【完結】ブサイクな私が子どもを庇って転生したらモテモテになるチート能力を手に入れたので今世は楽しんでやろうと思います

一ノ瀬和葉

第1話 意味のない人生に、最後の光

 前書き


「地味でブサイク」って言われるの、慣れてた。

 誰にも好かれず、自信もなくて、人生に期待もしなかった。


 ……それでも、あの日。

 小さな子どもをかばって事故に遭って、目が覚めたら――そこは異世界。


 そして、目の前に現れたのは、なぜかやたらノリの軽い女神様。


「あら、来たわね~! よく頑張った、つらい人生お疲れさまっ!

 なので今から、チートと美貌と人気、ドドンと全部盛って異世界送りでーす☆」


 ――いや、あなた誰⁉


 こうして始まった、人生逆転の異世界生活。

 気づけば、パン屋の店主にプロポーズされ、

 魔物はゴロゴロ喉を鳴らしながらお腹を見せ、

 街ではすれ違うたびに人々が「惚れた」「付き合って」と大行列。


 でも、ふと思ったんです。


 この人たちは、私の“なに”を見て惚れてるんだろう?

 スキル? 顔?……それって、本当の「好き」なの?


 チートで手に入る恋じゃなくて、

“私”という人間を好きになってくれる誰かに、出会いたい。


 ――そんな私が、ある日ふと出会ったのは、

 どこか懐かしい瞳をした、ひとりの青年でした。


 これは、ひとりぼっちだった私が、

 今度こそ「ほんとうの恋」を見つけるまでの物語。


 笑って、悩んで、泣いて、そして――恋をする。

 ちょっと不器用な恋の物語を、どうか見届けてください。



 本文



「またあんたか、地味な顔して目立たないように歩きなさいよ」


 朝の通学路。そんな言葉を浴びせられたのは、一度や二度じゃなかった。


 22歳、名城 美琴(なしろ みこと)。小さな頃から「ブサイク」と言われ続け、人の輪の外側を歩くのが当たり前になっていた。
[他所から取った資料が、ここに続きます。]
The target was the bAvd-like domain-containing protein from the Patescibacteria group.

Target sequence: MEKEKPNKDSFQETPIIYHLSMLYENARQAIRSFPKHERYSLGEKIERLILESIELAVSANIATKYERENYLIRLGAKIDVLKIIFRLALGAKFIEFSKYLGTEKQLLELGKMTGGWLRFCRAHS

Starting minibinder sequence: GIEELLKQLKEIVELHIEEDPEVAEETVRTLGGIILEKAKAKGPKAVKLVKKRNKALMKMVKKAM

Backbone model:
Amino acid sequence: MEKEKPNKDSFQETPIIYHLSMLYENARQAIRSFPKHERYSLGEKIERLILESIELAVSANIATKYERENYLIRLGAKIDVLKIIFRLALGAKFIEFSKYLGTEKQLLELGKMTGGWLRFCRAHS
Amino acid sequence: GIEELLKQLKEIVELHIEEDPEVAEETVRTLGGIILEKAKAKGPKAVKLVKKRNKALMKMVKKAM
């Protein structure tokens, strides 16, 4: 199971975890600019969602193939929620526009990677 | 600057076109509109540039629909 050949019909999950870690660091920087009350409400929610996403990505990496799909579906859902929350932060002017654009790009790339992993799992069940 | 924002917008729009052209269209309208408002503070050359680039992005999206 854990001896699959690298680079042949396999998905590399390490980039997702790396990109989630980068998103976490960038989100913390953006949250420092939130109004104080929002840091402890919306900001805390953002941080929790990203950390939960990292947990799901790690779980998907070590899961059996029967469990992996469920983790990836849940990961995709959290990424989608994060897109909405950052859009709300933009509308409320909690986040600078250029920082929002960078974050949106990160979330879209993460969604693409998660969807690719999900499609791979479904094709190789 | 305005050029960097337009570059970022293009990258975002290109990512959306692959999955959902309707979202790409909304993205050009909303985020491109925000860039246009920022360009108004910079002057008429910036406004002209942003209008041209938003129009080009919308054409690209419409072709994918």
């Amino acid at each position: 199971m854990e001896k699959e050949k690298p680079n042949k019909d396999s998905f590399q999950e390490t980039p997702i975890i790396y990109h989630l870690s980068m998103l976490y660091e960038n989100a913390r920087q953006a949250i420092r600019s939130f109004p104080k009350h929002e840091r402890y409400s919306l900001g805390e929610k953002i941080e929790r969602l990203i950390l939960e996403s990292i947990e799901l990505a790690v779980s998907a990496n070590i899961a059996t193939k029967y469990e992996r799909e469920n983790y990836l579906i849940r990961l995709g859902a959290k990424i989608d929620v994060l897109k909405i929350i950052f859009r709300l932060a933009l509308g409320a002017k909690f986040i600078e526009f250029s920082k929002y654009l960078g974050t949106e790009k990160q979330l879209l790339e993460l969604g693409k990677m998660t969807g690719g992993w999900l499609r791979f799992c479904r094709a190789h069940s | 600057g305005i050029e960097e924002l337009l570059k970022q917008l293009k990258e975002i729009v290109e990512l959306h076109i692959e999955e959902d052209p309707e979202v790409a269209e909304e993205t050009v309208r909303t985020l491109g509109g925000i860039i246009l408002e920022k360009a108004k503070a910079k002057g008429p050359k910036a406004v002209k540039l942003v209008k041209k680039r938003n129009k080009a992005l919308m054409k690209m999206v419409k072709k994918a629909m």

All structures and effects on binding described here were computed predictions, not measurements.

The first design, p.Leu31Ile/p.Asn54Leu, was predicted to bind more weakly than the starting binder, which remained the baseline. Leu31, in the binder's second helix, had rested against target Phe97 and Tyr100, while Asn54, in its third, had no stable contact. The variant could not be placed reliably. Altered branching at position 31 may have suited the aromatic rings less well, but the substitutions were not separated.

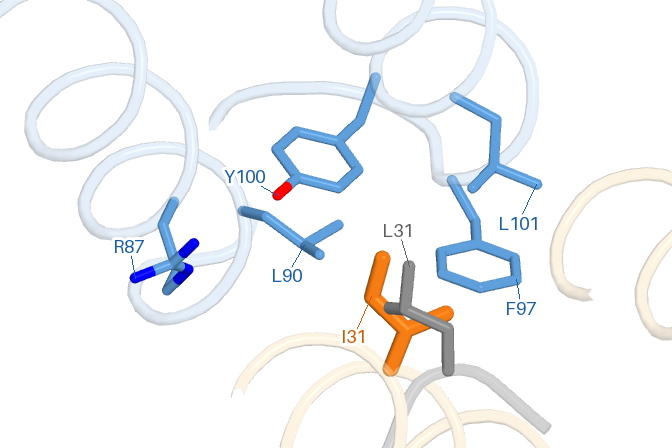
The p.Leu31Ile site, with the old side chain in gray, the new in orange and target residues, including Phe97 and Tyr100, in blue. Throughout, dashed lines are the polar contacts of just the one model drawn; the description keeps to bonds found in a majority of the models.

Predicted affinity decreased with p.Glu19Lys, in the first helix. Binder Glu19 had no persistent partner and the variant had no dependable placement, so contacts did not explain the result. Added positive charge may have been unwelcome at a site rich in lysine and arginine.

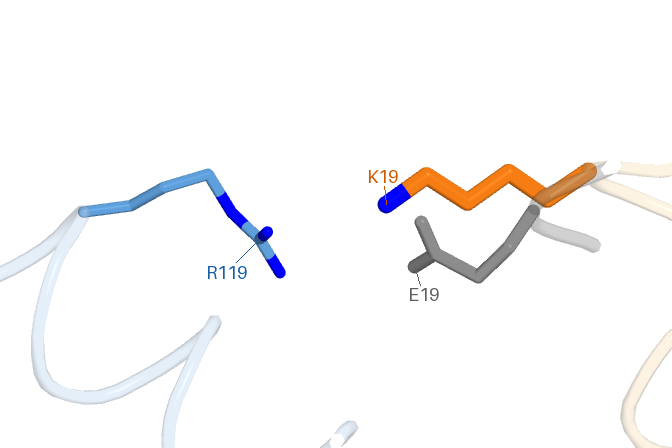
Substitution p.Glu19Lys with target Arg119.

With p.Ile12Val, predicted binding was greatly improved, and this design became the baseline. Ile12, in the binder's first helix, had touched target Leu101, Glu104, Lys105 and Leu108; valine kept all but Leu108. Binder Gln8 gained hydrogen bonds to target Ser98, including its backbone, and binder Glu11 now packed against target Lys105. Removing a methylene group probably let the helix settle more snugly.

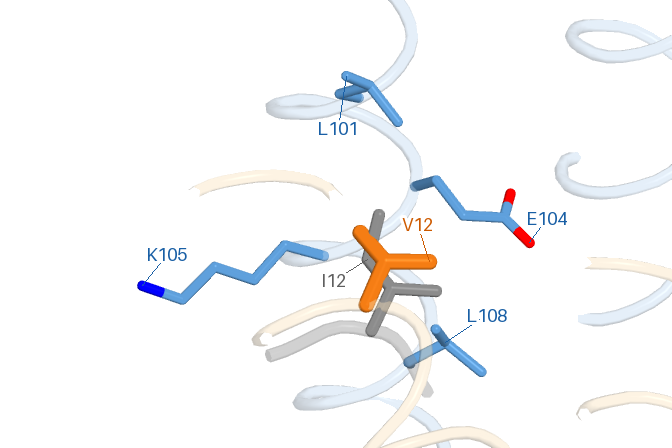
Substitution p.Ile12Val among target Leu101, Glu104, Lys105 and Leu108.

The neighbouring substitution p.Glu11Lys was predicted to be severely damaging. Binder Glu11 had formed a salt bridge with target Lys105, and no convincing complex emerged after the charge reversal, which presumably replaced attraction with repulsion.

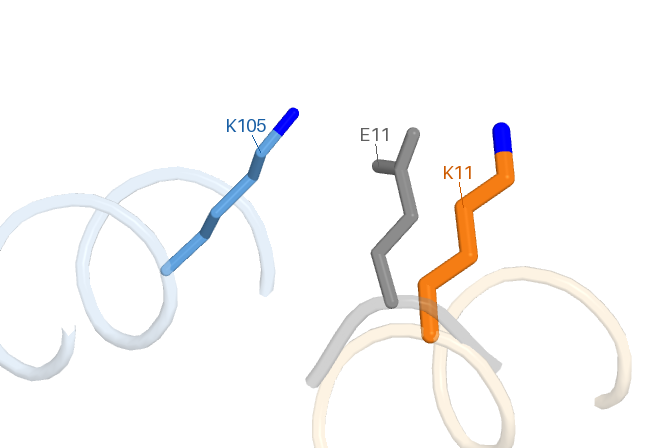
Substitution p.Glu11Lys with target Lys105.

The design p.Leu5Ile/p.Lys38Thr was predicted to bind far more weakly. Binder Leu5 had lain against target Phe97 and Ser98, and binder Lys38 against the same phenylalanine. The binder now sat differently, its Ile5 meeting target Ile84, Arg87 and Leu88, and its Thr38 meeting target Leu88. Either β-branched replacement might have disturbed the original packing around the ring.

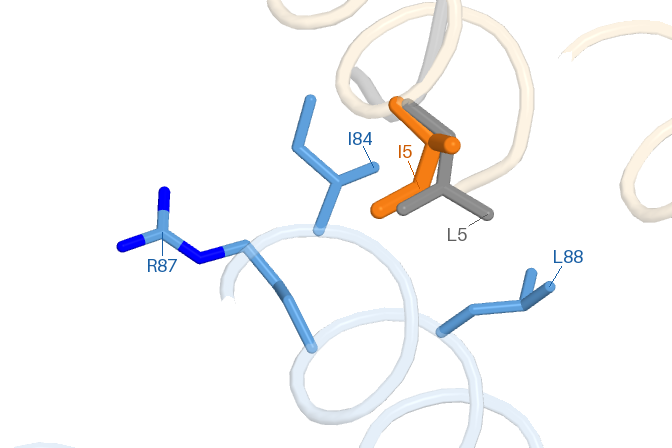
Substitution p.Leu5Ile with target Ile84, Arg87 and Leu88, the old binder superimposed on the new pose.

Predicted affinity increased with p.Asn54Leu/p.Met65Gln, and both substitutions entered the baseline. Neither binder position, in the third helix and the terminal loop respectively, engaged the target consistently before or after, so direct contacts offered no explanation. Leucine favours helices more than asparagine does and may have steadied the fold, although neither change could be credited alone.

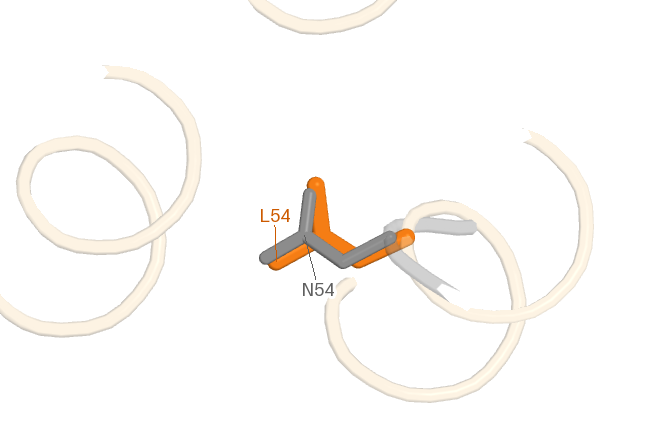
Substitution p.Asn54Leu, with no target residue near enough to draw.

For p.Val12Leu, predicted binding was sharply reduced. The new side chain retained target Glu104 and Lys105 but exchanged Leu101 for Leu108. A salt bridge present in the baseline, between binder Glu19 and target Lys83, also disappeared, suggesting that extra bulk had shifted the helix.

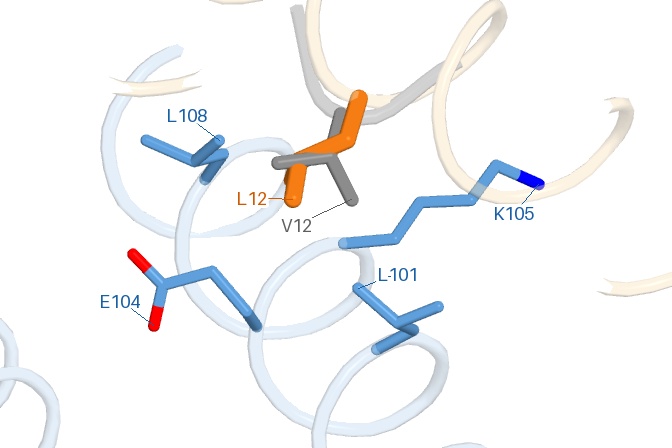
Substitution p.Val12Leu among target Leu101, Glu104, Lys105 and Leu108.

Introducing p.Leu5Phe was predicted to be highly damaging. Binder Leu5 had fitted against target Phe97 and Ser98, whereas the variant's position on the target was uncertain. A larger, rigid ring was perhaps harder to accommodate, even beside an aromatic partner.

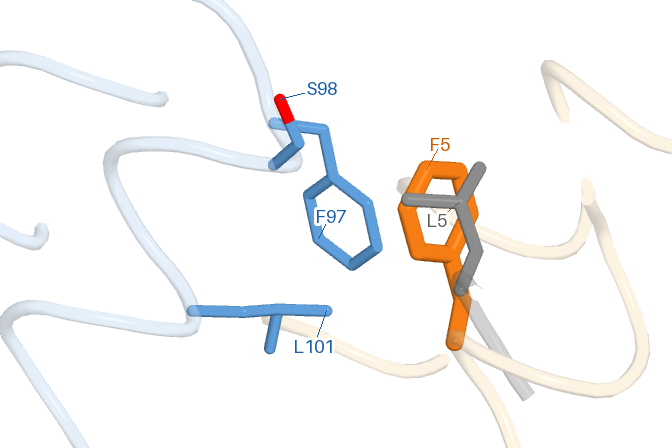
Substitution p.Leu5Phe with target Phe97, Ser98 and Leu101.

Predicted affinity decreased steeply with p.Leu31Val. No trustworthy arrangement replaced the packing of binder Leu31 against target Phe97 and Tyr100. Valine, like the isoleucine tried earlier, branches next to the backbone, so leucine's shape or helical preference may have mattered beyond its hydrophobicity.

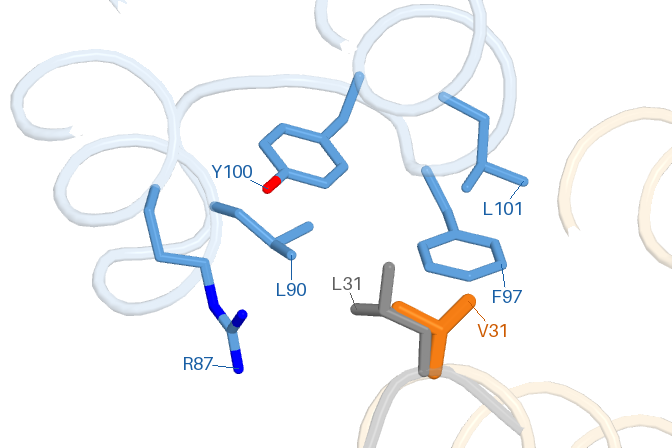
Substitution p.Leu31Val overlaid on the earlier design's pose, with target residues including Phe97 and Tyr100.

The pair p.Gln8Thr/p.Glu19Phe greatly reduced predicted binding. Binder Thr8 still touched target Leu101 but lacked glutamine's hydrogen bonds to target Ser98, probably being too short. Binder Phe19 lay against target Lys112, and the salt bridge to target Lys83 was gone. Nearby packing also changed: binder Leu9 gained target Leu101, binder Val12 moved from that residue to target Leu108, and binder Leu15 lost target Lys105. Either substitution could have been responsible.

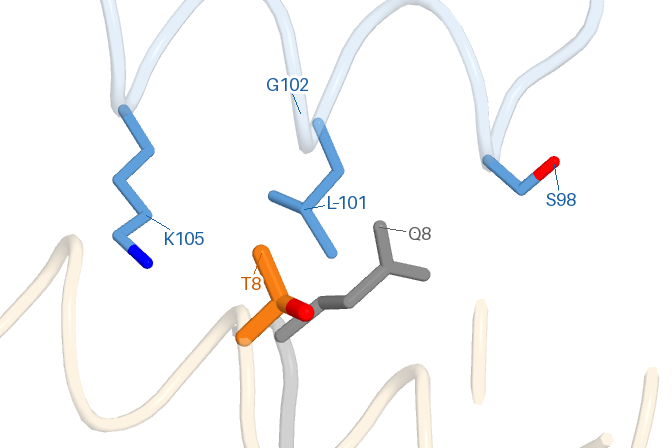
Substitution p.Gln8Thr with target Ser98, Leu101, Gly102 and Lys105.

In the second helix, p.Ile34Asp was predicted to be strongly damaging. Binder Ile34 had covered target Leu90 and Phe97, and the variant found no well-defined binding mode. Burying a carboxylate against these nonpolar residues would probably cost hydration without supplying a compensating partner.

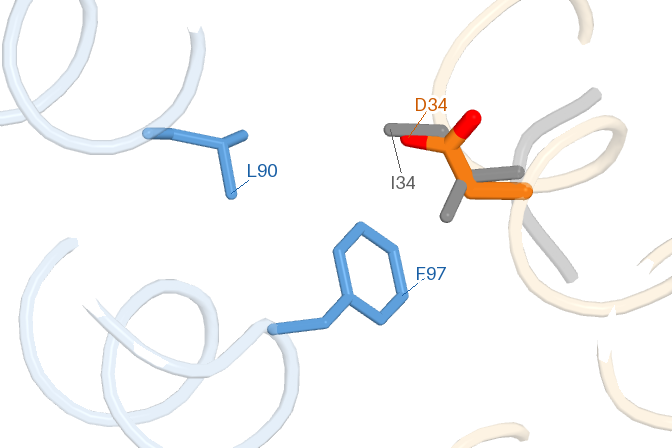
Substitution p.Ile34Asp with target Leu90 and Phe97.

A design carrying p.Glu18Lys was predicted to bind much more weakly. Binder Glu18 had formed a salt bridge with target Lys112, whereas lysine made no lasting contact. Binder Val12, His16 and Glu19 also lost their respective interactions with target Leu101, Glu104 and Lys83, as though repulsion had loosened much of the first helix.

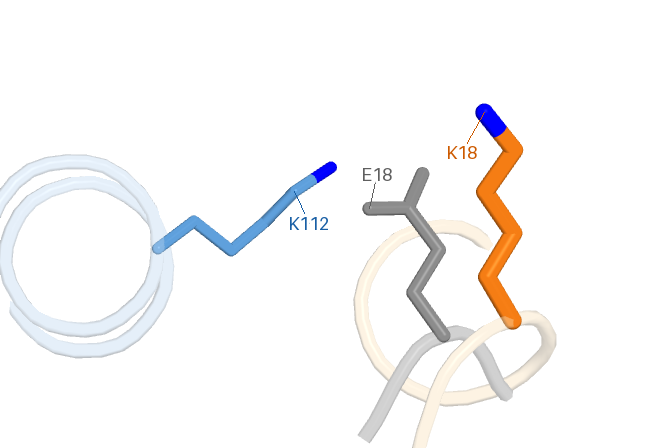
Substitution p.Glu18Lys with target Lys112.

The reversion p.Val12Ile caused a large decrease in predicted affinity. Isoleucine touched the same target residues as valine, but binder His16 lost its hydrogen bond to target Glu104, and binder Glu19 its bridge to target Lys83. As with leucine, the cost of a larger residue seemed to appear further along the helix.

 鏡に映る自分の顔は、確かに整ってはいなかった。太めの鼻、つり気味の目、小さな口元。整形したいと思ったこともあるが、その資金もなければ勇気もなかった。


 バイトと大学の往復。友達も恋人もいない、誰にも気づかれない毎日。


「こんな人生、何の意味があるのかな……」


 ポツリと漏らしたその言葉すら、誰にも届かない。まるで空気のような存在。それが美琴だった。

 その日は、いつもと同じく、静かで退屈な一日になるはずだった。


 駅前の横断歩道。信号が点滅し始め、人々が小走りになったとき――小さな影が、車道へと飛び出した。


「危ないっ!」


 反射的に体が動いた。子どもをかばい、代わりに美琴の身体が車に跳ねられた。


 衝撃。浮遊感。そして、真っ白な光。


 目を開けると、そこは暗く、静かな空間だった。


「……死んだんだ、私」


 諦めにも似た納得とともに、足元に柔らかな光が差した。


「ようこそ、美琴」


 声のする方を見ると、そこには人とは思えぬ美しさを湛えた存在が立っていた。透き通る髪と瞳、性別を超越したような神秘の存在。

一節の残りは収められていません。